Dear Miss Lonelyhearts: My husband says he’s leaving me! We had a big fight when we were closing up the lake. He went beet red, yelling at me: “Go home, before I explode!” I could see the purple vein in his forehead sticking out.
He sounded like he was going to get violent again. He hit me about a year ago, but he was very, very sorry and begged for my forgiveness, so I didn’t leave him.
This time I just grabbed my bag and left. He didn’t come home until the next day. I was relieved. But, to my shock, when he finally got home, he said he was calling his lawyer and wants out of the marriage. He left very quickly. I was crying so hard. I yelled after him, “Where are you going?” and he said, “Somewhere I’m appreciated!” I watched him drive away in his truck.
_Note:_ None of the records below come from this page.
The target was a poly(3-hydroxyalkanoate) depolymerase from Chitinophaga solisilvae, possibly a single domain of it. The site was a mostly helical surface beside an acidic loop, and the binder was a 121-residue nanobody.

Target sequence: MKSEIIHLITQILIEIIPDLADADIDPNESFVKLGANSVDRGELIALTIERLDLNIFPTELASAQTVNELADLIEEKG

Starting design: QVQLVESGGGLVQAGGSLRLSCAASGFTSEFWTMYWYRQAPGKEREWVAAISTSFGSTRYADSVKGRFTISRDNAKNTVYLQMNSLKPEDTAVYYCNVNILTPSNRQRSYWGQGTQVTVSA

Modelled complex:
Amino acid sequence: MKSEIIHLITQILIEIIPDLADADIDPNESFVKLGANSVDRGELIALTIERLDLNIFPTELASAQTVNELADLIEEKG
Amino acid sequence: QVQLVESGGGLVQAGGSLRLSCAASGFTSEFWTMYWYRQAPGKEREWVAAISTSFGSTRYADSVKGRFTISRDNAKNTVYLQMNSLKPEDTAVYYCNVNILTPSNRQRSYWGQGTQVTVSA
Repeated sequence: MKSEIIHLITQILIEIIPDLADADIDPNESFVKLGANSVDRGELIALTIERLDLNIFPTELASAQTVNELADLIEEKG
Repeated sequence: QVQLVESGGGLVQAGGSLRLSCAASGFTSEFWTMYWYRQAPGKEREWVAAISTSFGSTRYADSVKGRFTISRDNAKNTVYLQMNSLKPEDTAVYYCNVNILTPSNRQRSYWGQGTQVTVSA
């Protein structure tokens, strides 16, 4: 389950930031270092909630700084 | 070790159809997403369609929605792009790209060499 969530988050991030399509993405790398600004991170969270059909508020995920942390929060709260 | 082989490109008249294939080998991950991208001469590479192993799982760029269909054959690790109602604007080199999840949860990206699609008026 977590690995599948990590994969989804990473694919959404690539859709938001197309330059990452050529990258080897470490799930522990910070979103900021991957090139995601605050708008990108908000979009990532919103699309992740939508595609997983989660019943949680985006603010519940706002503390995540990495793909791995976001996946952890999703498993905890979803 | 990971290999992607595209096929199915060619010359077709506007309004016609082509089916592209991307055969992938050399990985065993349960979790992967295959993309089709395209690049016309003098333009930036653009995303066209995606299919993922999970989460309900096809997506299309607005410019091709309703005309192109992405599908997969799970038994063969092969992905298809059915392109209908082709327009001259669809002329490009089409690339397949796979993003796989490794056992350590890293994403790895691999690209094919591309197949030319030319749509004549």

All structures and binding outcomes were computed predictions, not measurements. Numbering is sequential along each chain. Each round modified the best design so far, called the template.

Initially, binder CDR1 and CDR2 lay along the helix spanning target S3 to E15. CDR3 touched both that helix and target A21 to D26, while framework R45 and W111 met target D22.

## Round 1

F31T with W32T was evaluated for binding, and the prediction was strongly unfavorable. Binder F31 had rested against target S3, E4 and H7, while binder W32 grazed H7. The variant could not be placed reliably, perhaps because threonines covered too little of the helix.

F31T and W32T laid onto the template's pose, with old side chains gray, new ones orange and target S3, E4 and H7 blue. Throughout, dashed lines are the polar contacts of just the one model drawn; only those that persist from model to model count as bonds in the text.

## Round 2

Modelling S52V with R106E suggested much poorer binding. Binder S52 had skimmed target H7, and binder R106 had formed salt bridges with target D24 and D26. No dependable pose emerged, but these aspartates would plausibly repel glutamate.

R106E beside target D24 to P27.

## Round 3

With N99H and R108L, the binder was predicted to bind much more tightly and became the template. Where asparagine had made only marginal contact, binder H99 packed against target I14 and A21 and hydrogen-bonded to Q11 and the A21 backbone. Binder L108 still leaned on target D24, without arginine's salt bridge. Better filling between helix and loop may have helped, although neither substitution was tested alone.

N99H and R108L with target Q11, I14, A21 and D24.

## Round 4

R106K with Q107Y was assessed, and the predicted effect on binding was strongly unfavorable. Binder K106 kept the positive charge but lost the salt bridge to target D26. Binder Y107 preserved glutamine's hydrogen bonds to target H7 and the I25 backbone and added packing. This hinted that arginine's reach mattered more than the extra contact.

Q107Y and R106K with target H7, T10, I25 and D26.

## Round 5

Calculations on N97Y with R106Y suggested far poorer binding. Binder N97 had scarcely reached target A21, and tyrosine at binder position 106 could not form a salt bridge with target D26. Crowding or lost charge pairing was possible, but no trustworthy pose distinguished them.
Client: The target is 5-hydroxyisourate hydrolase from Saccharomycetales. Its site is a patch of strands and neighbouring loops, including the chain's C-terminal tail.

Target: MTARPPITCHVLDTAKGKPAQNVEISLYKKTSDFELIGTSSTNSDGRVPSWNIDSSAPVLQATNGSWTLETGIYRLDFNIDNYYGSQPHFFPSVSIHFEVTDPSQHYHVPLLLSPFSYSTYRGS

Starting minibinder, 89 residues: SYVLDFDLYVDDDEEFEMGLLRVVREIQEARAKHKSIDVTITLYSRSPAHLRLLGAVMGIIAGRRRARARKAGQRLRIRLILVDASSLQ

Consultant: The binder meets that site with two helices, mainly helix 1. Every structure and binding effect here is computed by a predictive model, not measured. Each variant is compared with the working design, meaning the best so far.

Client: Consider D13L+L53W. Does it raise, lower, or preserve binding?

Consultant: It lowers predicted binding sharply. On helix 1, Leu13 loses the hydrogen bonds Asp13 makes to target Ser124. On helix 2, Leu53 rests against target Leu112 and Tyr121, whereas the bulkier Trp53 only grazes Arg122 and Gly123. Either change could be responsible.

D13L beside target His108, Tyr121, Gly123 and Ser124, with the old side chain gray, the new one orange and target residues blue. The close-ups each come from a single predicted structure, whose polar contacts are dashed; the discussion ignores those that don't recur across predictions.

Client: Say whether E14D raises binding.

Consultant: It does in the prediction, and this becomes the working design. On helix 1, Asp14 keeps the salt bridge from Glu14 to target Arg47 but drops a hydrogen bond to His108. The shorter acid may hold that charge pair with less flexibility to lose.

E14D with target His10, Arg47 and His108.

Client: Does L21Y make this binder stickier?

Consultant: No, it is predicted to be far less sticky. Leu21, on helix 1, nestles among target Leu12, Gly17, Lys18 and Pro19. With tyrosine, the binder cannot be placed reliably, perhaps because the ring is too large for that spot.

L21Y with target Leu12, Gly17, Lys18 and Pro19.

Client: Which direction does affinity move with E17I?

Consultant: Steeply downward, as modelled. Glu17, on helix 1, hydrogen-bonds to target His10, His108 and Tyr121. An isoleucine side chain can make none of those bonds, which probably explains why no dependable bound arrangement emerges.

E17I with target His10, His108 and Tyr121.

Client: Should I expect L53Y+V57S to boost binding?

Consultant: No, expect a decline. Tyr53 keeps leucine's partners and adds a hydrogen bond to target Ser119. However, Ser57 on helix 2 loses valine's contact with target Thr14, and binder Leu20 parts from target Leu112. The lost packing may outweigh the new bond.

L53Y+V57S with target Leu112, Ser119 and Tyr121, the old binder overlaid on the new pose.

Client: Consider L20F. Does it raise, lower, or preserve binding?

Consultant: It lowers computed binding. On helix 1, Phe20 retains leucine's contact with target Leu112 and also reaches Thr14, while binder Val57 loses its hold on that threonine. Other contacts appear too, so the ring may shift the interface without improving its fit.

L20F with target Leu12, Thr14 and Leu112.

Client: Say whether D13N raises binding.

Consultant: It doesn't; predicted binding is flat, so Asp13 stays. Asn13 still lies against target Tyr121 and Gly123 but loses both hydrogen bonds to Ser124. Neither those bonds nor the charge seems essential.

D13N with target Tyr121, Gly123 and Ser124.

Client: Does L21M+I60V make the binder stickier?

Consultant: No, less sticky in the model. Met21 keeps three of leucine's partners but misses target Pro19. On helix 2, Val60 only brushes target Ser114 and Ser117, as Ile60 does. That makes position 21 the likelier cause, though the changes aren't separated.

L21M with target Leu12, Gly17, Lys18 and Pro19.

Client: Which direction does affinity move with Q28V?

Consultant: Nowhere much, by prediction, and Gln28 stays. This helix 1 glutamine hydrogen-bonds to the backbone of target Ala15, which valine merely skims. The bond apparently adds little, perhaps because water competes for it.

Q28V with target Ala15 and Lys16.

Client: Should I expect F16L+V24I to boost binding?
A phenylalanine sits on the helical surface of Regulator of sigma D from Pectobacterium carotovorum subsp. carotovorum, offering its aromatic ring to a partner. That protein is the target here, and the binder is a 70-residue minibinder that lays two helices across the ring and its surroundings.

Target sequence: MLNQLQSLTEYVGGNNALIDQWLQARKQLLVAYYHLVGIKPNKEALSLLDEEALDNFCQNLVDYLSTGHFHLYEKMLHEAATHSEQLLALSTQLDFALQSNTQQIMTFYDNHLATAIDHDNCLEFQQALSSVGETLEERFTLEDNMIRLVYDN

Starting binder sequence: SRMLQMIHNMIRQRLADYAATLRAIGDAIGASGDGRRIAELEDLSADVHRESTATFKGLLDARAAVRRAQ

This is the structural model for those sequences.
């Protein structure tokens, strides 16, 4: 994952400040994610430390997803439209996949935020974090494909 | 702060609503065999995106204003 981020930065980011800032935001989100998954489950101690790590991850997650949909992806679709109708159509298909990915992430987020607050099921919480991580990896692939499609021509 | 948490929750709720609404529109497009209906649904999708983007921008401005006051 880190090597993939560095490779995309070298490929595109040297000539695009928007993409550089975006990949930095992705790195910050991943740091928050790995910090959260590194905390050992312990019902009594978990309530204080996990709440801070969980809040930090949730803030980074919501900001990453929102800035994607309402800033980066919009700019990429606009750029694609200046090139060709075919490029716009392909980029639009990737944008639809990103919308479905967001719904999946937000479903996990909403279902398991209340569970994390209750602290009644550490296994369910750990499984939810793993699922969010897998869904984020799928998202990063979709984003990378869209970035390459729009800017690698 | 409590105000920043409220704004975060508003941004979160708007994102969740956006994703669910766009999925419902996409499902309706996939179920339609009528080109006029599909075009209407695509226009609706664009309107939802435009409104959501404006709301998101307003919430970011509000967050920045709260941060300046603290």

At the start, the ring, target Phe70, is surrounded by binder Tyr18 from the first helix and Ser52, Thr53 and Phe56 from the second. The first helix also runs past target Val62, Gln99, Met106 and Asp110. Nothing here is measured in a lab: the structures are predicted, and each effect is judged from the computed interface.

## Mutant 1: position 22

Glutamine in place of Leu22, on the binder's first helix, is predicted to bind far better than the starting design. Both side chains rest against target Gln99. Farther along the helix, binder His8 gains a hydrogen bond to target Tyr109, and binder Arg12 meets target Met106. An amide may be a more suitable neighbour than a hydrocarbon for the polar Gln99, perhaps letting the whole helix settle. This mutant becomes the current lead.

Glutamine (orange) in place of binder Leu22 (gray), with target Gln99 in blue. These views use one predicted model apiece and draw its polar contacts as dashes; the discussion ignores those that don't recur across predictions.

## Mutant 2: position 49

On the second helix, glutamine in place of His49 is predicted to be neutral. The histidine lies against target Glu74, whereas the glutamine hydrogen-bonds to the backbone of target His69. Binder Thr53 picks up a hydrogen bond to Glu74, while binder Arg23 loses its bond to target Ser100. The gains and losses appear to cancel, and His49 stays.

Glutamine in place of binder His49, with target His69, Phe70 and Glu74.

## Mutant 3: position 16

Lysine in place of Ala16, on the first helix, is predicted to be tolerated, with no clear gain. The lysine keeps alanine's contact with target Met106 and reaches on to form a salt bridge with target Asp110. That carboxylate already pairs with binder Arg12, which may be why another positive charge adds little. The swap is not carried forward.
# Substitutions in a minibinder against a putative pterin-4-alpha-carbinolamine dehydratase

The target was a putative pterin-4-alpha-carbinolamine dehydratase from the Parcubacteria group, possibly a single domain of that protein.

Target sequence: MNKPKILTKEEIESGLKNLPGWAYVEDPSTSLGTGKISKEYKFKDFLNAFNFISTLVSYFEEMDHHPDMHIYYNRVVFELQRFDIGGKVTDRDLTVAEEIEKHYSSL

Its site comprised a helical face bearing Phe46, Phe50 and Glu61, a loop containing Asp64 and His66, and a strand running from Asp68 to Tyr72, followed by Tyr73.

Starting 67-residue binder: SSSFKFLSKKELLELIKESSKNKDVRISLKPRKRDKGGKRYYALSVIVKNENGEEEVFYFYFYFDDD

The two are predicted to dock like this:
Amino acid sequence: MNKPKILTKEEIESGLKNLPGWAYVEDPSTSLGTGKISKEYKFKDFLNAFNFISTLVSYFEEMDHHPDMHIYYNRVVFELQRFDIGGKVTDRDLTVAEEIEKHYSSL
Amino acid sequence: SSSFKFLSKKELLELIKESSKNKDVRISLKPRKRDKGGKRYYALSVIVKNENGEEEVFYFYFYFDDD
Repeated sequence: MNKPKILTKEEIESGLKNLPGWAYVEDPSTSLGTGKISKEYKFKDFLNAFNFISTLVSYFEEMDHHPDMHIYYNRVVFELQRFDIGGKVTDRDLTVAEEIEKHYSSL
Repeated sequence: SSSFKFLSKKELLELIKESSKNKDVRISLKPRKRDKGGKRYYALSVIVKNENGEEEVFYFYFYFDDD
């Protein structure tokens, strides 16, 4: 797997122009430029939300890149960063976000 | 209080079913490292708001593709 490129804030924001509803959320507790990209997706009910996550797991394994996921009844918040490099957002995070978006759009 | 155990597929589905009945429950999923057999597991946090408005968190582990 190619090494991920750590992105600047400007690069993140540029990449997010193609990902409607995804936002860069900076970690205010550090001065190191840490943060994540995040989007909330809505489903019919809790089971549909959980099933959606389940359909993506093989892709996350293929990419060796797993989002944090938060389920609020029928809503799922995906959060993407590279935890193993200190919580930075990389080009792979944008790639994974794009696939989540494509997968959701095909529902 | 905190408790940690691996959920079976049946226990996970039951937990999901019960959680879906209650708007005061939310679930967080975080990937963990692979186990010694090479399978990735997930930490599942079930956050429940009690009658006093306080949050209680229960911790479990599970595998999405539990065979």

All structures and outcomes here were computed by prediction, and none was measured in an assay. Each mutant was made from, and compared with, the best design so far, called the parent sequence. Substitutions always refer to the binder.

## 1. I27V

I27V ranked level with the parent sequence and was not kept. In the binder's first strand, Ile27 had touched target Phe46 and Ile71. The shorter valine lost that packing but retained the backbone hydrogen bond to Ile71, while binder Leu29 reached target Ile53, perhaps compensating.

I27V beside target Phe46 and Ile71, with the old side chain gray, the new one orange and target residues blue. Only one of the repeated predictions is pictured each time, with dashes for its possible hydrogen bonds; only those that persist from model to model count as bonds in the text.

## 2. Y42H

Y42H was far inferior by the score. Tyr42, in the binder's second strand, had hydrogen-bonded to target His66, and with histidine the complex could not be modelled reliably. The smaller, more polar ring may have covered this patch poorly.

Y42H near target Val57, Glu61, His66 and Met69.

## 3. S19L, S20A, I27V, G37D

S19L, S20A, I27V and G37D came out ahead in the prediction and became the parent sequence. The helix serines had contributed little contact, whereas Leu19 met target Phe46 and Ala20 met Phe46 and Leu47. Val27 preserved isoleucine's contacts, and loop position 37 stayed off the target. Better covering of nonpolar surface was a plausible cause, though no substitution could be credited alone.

My son came home a few hours later, and said he saw Dad’s truck parked at my girlfriend’s house. She’s divorced, and knows my marriage has also been in trouble. And she’s always fishing for dirty details about our love life. Then things started to fall into place — she’s really sexy-looking and my husband has always had an eye for her. That’s where he’s been going to get “appreciated!”
I phoned her repeatedly, but she wouldn’t pick up, so I drove over. His truck was nowhere in sight, and she had the curtains pulled shut and wouldn’t answer her doorbell, but her car was still there. Please help!
— Furious Wife, West End
Dear Furious: Don’t hang on just so your “friend” can’t get him to herself. Your husband wants out of the marriage and he’s been physically violent to you already. Recently, he’s been “ready to explode” again, and he’s now hinted boldly he has somebody else. So, why not let him exit the marriage?
Just be sure to get yourself a good divorce lawyer ASAP, and make sure you get a fair deal for you and your son. As for this “friend,” go ahead and tell her off, if it’ll make you feel better. If it’s any comfort, she already knows how your husband treated you, and given time, she’ll also be the target of his temper.